* _ACTIVITY_
Please return every line of the records below that holds the word "compared".

%%

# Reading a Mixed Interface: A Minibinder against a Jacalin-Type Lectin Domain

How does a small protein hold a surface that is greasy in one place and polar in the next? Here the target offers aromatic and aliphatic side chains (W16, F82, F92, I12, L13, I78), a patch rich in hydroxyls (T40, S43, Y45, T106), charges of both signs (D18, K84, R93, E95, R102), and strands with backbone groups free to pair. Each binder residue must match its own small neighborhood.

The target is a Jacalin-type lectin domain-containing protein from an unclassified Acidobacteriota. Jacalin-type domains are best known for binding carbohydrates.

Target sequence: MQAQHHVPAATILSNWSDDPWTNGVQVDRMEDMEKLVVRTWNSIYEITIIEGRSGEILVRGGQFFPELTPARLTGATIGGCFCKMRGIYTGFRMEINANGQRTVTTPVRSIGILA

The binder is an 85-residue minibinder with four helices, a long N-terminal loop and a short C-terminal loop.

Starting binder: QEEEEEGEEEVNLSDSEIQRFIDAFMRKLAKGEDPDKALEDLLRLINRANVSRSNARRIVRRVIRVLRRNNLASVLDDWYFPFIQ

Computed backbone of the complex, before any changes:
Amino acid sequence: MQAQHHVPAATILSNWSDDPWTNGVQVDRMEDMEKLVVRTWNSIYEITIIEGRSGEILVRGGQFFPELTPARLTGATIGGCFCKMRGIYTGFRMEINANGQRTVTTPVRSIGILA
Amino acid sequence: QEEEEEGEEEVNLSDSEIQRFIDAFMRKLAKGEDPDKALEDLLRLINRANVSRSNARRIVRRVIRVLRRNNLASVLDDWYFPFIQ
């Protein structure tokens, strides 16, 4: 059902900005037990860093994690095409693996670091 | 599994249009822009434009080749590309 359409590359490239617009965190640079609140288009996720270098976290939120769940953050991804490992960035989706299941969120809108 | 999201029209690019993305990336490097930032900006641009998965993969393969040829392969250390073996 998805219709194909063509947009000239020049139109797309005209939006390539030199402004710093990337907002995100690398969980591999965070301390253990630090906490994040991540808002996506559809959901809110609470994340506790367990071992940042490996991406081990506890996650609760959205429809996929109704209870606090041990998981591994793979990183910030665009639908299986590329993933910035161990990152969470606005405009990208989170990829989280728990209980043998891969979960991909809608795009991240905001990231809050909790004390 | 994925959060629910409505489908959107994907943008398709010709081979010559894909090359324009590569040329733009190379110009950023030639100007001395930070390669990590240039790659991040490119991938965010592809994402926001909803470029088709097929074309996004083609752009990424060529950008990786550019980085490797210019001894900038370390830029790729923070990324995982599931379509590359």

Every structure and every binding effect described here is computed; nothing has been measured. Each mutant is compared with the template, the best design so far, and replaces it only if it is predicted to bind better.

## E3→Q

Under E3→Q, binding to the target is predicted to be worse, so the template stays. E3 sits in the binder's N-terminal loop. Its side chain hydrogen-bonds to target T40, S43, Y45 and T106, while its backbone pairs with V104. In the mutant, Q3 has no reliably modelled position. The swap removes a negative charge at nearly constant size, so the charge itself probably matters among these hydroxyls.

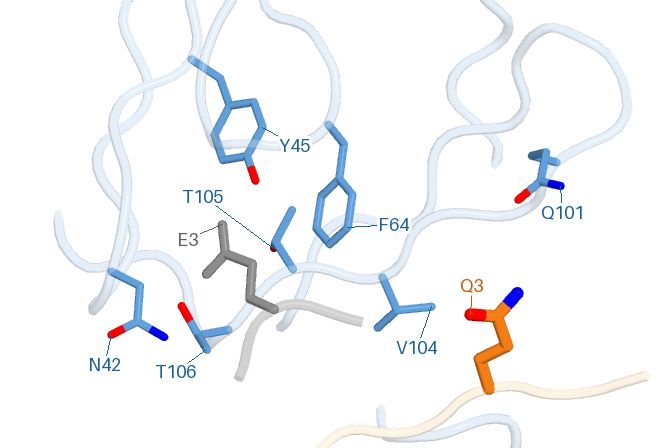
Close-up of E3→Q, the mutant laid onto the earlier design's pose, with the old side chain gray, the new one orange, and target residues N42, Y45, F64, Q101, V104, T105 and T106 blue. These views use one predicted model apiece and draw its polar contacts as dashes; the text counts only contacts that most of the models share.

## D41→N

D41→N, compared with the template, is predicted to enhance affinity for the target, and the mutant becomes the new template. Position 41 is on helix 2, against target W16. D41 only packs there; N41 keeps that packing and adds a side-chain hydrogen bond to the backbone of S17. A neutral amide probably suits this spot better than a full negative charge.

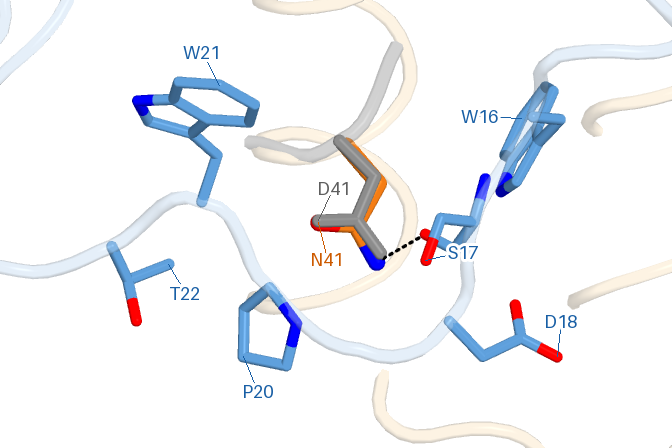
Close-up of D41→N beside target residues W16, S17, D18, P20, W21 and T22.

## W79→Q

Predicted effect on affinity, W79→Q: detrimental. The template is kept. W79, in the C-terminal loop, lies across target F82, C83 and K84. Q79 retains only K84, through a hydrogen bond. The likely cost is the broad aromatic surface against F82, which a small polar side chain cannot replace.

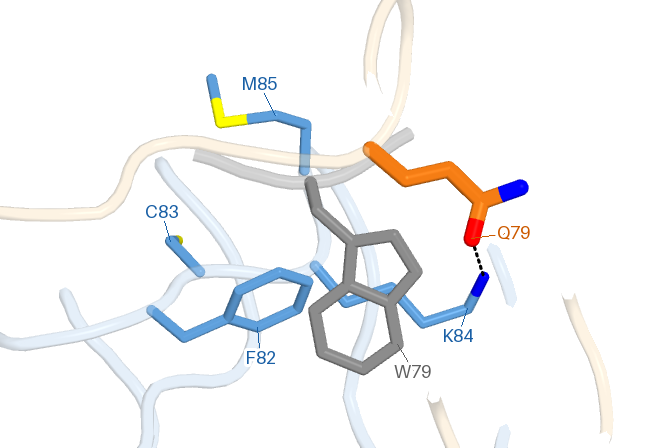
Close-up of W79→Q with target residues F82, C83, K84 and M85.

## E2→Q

%%

* _ANSWER AREA_
Every structure and every binding effect described here is computed; nothing has been measured. Each mutant is compared with the template, the best design so far, and replaces it only if it is predicted to bind better.
D41→N, compared with the template, is predicted to enhance affinity for the target, and the mutant becomes the new template. Position 41 is on helix 2, against target W16. D41 only packs there; N41 keeps that packing and adds a side-chain hydrogen bond to the backbone of S17. A neutral amide probably suits this spot better than a full negative charge.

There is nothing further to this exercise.